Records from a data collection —
▬▬▬▬▬▬▬▬▬▬

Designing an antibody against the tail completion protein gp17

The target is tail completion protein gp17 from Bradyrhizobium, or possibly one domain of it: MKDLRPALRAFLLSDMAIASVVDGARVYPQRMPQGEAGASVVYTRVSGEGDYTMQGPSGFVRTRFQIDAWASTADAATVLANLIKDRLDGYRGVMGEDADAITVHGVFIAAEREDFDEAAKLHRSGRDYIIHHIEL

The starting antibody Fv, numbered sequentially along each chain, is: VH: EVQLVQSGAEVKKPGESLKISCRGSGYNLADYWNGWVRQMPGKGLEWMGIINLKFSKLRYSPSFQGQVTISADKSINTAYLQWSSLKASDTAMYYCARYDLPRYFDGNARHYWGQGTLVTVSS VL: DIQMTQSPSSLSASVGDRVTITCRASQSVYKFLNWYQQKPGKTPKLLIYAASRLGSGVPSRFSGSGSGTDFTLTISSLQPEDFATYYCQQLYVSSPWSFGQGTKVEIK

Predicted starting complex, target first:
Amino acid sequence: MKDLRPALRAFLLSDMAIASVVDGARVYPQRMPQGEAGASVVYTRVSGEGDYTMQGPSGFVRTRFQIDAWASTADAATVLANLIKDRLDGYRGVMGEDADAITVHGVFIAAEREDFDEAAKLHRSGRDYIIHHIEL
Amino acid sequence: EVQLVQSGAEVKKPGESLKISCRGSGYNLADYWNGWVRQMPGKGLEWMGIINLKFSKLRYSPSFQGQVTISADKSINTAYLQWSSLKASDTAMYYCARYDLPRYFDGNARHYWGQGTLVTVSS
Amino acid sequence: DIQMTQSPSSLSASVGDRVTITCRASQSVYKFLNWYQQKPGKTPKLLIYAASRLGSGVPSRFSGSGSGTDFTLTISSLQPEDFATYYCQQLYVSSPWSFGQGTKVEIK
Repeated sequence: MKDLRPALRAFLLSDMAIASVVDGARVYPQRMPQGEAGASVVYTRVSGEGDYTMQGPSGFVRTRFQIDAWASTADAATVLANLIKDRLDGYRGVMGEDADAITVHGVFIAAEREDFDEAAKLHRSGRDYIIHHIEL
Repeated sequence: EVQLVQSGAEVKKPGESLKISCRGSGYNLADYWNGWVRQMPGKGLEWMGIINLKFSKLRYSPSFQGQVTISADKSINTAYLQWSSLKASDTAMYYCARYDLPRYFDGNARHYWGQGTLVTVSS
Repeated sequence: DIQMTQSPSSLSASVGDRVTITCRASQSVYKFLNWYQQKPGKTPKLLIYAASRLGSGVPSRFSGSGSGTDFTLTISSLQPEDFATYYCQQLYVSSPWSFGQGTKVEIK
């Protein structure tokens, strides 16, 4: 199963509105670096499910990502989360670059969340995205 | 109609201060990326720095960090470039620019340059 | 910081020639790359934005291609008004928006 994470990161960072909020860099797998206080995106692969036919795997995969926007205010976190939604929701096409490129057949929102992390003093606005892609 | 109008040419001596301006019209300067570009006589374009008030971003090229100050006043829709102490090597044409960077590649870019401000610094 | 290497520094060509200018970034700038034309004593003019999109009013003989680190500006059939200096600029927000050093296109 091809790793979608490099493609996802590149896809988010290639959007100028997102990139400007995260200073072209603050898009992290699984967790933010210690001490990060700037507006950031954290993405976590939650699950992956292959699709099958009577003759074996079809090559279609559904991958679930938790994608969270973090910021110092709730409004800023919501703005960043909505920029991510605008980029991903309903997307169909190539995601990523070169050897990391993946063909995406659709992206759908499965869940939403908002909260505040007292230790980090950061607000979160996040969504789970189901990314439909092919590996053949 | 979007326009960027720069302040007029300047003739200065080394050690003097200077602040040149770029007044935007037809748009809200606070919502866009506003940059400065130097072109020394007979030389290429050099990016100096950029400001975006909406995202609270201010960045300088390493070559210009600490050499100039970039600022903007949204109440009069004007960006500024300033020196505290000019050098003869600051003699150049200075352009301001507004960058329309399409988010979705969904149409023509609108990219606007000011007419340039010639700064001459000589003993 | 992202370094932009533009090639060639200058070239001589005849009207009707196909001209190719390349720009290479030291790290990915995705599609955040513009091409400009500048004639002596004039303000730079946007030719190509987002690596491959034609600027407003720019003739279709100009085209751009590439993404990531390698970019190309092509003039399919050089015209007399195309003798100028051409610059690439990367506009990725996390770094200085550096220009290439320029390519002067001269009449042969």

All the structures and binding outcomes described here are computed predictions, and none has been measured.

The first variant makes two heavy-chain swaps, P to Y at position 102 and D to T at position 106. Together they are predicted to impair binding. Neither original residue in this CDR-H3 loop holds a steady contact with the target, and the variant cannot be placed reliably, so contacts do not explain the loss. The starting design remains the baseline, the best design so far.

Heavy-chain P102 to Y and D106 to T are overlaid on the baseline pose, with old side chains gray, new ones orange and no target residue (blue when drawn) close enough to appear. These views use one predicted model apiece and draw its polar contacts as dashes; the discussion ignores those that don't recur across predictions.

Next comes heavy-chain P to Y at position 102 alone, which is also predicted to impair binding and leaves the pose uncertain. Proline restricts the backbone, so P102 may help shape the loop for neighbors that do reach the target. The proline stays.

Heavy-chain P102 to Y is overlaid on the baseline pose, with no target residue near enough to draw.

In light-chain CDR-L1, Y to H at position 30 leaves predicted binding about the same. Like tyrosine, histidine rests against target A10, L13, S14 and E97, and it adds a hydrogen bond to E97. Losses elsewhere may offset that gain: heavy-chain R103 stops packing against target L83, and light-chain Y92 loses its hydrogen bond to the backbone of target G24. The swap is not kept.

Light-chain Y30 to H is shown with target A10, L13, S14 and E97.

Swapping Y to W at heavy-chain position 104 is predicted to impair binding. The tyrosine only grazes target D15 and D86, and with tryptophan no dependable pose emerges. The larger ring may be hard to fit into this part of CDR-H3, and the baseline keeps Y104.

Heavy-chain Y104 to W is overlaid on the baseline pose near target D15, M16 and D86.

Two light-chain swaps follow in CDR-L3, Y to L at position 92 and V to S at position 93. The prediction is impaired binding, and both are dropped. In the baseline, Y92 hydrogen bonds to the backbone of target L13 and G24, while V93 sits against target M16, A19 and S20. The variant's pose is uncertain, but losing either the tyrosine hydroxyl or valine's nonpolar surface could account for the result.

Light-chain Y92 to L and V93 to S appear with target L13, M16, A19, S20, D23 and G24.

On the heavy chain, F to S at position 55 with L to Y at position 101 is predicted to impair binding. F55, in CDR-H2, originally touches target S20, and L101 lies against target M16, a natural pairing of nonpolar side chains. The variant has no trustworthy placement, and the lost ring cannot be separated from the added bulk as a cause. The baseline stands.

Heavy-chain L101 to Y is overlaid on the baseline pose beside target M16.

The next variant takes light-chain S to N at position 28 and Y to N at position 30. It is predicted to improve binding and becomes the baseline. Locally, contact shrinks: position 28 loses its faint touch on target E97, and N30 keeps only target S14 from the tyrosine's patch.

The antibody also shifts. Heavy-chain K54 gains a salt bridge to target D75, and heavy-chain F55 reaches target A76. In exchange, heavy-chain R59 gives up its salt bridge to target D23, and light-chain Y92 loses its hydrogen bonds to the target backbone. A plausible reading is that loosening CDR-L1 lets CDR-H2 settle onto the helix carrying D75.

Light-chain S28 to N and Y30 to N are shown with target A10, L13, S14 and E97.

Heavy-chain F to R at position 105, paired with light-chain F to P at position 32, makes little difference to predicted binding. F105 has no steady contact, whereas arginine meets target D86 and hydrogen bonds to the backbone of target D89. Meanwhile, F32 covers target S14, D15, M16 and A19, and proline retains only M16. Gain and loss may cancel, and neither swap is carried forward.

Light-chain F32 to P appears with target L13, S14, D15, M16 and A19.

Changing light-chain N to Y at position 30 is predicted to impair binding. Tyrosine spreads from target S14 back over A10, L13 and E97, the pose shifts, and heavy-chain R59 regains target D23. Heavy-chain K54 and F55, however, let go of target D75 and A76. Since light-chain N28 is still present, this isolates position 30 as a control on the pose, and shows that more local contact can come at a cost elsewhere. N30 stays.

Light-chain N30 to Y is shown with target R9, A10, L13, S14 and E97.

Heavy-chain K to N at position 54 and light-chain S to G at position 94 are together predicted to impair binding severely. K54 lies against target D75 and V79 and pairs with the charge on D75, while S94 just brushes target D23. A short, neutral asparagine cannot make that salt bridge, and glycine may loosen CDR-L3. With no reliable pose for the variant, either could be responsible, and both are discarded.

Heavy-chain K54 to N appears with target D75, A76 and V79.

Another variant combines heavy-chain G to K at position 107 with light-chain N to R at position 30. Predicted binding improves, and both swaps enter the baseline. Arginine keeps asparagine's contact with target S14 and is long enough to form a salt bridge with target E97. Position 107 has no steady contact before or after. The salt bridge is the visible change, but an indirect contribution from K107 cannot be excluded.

▬▬▬▬▬▬▬▬▬▬

Aim of the exercise — Return, word for word, the lines of the data above from the line with "Heavy-chain P102 to Y and" through the line with "Light-chain Y92 to", inclusive.

Response area —
Heavy-chain P102 to Y and D106 to T are overlaid on the baseline pose, with old side chains gray, new ones orange and no target residue (blue when drawn) close enough to appear. These views use one predicted model apiece and draw its polar contacts as dashes; the discussion ignores those that don't recur across predictions.

Next comes heavy-chain P to Y at position 102 alone, which is also predicted to impair binding and leaves the pose uncertain. Proline restricts the backbone, so P102 may help shape the loop for neighbors that do reach the target. The proline stays.

Heavy-chain P102 to Y is overlaid on the baseline pose, with no target residue near enough to draw.

In light-chain CDR-L1, Y to H at position 30 leaves predicted binding about the same. Like tyrosine, histidine rests against target A10, L13, S14 and E97, and it adds a hydrogen bond to E97. Losses elsewhere may offset that gain: heavy-chain R103 stops packing against target L83, and light-chain Y92 loses its hydrogen bond to the backbone of target G24. The swap is not kept.

Light-chain Y30 to H is shown with target A10, L13, S14 and E97.

Swapping Y to W at heavy-chain position 104 is predicted to impair binding. The tyrosine only grazes target D15 and D86, and with tryptophan no dependable pose emerges. The larger ring may be hard to fit into this part of CDR-H3, and the baseline keeps Y104.

Heavy-chain Y104 to W is overlaid on the baseline pose near target D15, M16 and D86.

Two light-chain swaps follow in CDR-L3, Y to L at position 92 and V to S at position 93. The prediction is impaired binding, and both are dropped. In the baseline, Y92 hydrogen bonds to the backbone of target L13 and G24, while V93 sits against target M16, A19 and S20. The variant's pose is uncertain, but losing either the tyrosine hydroxyl or valine's nonpolar surface could account for the result.

Light-chain Y92 to L and V93 to S appear with target L13, M16, A19, S20, D23 and G24.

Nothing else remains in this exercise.